但之前这是全无预兆的,假如说有个人能潜伏在土里一路钻行且能瞒过言灵·镰鼬,那当他突然可以被听到的时候意味着什么?
意味着他接下来要做的事情已经无需隐藏了。
一根金属长棍从土壤里直直地伸了出来末端沾着些许泥土,黑灰色的涂装使得它在夜色中有些不太起眼。
但那根长棍却像是一只受惊的兔子那样发出了有生命的尖锐爆鸣,离得最近的范德尔表情立刻扭曲起身的动作一滞。
珊娜干脆蹦了起来,两只耳朵中涓涓流出了血液细流,疼痛感与充塞大脑的杂乱锐鸣让她几乎要晕厥过去。
事情发生的太过突然,她甚至还没来得及关闭自己的言灵·镰鼬。
在这个状态下哪怕是空气中任何一丁点的声音都会被那些“风妖”们捕获然后忠实地送回到珊娜的耳边,所以那种尖锐的爆鸣无疑被放大了,像是一千根细针同时扎进了她的大脑皮层。
无法言喻的痛楚瞬间包裹了她,珊娜暂时性地失聪了。
嗡。
短促的金铁交击声后那种尖利的声音停止了。
苏廷将手中的拐杖扫了过去,无声无息地切过那张椅子的三个椅子腿,敲在那根突然自地下伸出的棍子上将其打得微微偏移。

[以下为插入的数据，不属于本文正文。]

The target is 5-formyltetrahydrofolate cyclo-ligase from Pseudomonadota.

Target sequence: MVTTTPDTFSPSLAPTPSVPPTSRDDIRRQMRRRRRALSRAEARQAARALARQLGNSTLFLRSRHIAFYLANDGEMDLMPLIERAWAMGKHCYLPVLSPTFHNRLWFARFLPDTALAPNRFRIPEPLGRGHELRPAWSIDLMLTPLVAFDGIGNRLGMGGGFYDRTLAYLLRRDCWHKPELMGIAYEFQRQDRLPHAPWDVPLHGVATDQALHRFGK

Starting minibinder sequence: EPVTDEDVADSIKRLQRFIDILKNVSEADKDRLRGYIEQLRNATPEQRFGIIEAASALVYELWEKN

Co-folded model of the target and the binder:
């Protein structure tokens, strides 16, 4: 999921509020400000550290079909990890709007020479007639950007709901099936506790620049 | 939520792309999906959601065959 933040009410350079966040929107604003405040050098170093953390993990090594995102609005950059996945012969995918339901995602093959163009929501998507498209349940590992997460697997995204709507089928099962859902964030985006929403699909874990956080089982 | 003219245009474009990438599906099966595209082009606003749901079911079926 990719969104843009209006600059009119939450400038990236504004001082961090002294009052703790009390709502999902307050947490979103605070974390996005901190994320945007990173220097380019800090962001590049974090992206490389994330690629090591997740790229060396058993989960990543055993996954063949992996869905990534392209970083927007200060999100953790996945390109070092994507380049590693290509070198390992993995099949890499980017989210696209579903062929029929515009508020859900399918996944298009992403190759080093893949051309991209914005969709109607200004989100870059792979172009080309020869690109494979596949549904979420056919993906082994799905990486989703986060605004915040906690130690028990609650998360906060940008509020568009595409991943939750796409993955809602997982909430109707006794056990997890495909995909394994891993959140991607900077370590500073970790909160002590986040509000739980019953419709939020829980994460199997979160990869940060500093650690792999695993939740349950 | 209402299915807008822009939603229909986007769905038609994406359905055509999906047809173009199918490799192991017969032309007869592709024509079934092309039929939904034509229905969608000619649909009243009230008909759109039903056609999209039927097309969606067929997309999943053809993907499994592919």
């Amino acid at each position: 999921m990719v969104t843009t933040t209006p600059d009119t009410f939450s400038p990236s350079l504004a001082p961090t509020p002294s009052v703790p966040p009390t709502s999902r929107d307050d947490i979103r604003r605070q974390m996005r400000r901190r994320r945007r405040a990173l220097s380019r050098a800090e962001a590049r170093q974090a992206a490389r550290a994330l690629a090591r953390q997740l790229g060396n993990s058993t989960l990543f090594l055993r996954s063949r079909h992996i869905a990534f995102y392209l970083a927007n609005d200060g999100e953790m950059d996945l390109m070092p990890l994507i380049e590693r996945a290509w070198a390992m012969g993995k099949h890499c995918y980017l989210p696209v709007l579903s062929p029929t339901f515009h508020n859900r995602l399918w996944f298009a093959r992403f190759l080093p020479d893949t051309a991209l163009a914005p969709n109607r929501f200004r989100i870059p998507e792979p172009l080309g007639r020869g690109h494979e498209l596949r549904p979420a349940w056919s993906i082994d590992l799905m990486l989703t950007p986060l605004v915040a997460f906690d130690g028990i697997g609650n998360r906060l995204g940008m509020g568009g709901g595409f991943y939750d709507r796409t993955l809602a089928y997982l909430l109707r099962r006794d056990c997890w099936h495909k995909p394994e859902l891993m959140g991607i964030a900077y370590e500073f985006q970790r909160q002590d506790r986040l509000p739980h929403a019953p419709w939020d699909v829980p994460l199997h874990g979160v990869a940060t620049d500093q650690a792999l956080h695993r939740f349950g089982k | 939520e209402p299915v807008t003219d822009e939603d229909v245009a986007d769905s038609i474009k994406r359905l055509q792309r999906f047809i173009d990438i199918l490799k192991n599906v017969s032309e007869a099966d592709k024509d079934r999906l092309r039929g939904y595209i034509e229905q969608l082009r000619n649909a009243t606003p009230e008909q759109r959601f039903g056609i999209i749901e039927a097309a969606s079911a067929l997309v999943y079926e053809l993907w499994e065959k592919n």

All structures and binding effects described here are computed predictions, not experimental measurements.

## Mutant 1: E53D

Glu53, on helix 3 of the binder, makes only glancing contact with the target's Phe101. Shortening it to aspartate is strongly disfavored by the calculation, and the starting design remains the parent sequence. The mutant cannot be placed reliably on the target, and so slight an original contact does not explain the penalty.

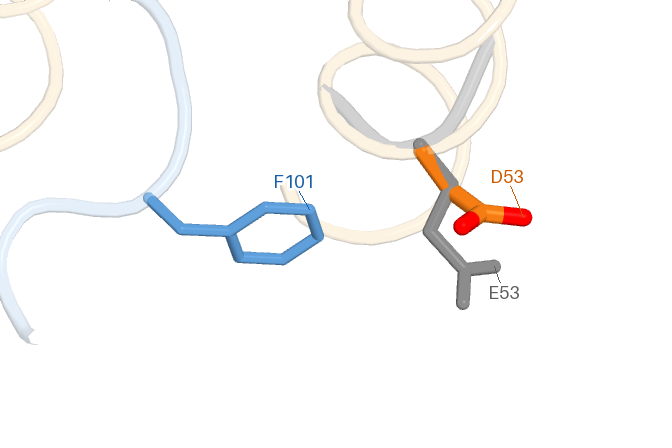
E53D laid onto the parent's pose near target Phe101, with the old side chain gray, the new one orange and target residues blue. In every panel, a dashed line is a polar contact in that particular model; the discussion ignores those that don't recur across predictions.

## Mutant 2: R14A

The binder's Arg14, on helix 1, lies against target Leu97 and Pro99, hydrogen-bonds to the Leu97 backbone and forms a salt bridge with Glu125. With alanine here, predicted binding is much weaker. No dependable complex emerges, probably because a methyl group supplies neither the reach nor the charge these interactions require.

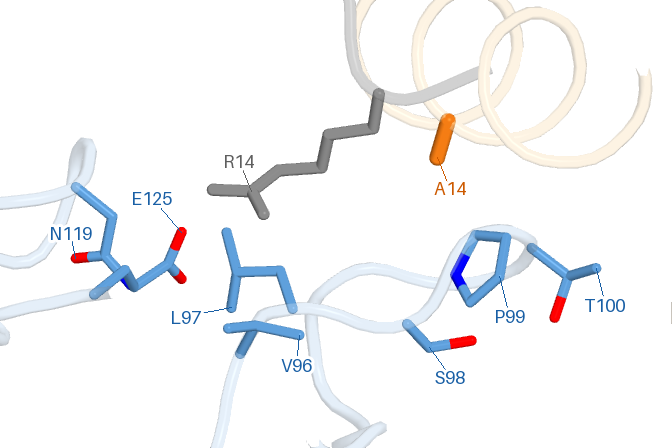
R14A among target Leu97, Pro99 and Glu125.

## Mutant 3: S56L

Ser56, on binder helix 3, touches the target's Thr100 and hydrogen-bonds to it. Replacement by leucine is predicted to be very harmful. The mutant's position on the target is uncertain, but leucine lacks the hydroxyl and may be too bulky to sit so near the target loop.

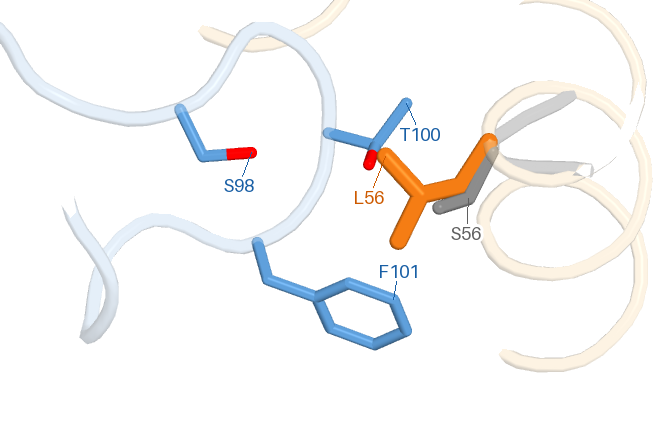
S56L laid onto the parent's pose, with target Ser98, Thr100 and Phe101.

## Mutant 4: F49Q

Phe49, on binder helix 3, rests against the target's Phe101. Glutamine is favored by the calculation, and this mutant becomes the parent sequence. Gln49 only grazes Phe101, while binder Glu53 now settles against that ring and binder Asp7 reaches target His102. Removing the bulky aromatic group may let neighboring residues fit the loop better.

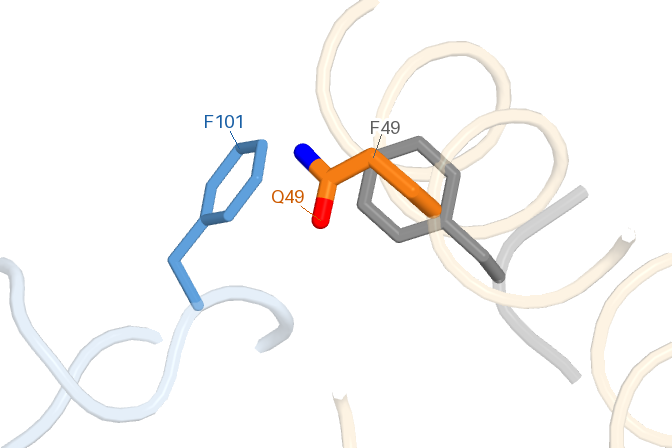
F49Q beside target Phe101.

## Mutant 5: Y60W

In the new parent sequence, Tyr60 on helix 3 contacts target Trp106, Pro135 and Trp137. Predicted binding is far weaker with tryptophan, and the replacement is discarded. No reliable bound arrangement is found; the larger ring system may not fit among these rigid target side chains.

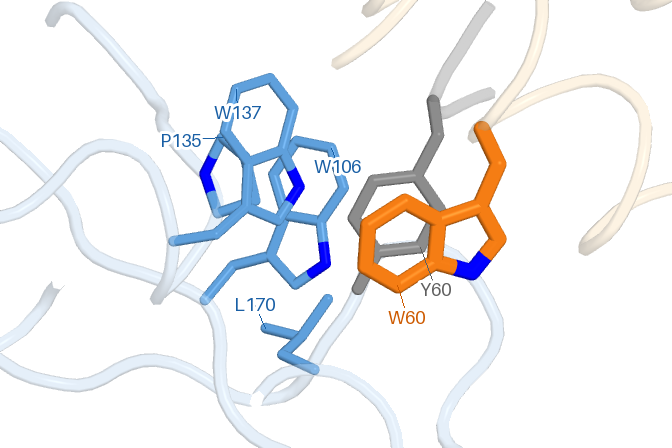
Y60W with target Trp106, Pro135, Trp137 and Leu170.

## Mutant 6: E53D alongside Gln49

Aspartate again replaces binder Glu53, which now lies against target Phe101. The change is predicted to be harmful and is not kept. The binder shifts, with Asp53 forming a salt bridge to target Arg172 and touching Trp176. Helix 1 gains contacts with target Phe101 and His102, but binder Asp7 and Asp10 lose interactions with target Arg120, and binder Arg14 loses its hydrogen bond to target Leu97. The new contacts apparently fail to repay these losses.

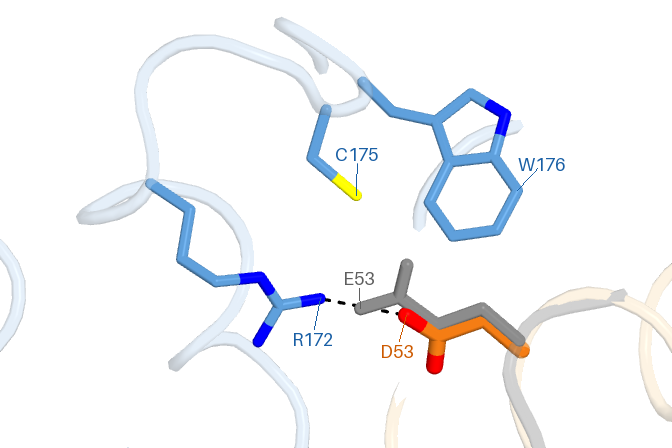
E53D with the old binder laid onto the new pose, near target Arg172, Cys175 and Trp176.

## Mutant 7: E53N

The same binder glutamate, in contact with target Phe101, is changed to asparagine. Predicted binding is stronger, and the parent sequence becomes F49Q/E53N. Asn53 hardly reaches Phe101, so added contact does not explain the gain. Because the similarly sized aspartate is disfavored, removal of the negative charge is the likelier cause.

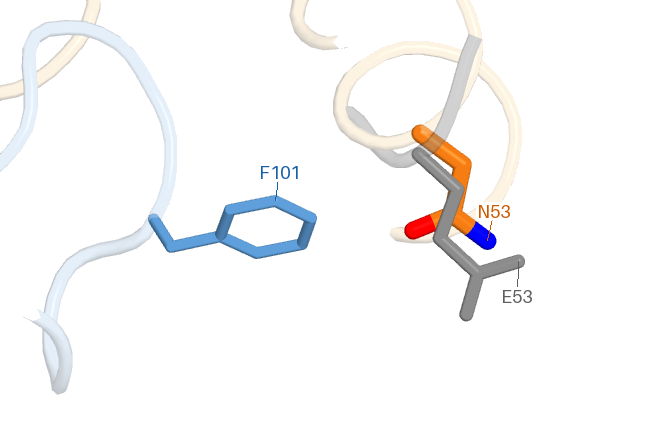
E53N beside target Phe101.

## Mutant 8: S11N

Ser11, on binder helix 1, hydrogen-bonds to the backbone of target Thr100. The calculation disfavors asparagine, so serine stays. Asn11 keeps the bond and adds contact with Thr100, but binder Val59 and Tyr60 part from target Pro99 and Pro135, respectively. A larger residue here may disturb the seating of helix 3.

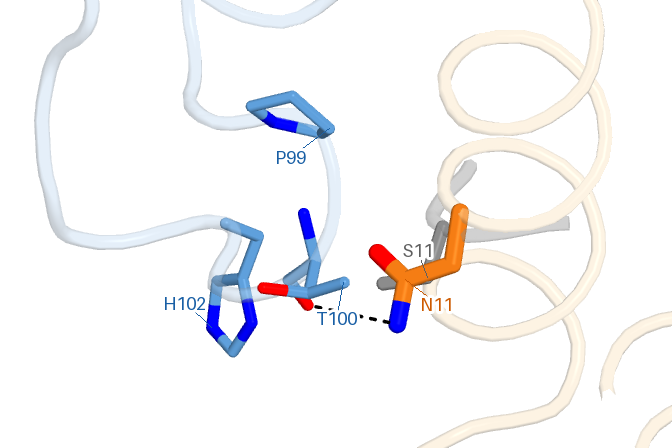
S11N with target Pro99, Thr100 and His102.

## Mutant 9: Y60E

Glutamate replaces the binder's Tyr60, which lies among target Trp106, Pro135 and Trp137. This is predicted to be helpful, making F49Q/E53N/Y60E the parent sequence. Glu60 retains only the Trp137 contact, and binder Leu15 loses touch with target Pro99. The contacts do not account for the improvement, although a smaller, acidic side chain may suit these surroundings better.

而后一道巨大的豁口出现在那根棍子的顶端,苏廷的“拐杖”险些把它斩断!
这根外表上的拐杖其实锋利程度完全不输于范德尔的幽蓝长刀或者弗里德里希的长柄猎刀,真的把它当做一个辅助行走的工具那就大错特错了。
只剩余一条腿的椅子再难以支撑陡然趴落下来,那根棍子向下滑落一截又撑了出来,隐藏在土里的刺杀者尚不死心,而苏廷显然打的也不是就这么算了的主意。
完全漆黑的墨镜后一点金芒亮得刺眼,他怒目圆睁将拐杖自中间一分为二,高高举起,在断裂处有两道薄如蝉翼的刀锋像老虎弹出的獠牙一样伸了出来。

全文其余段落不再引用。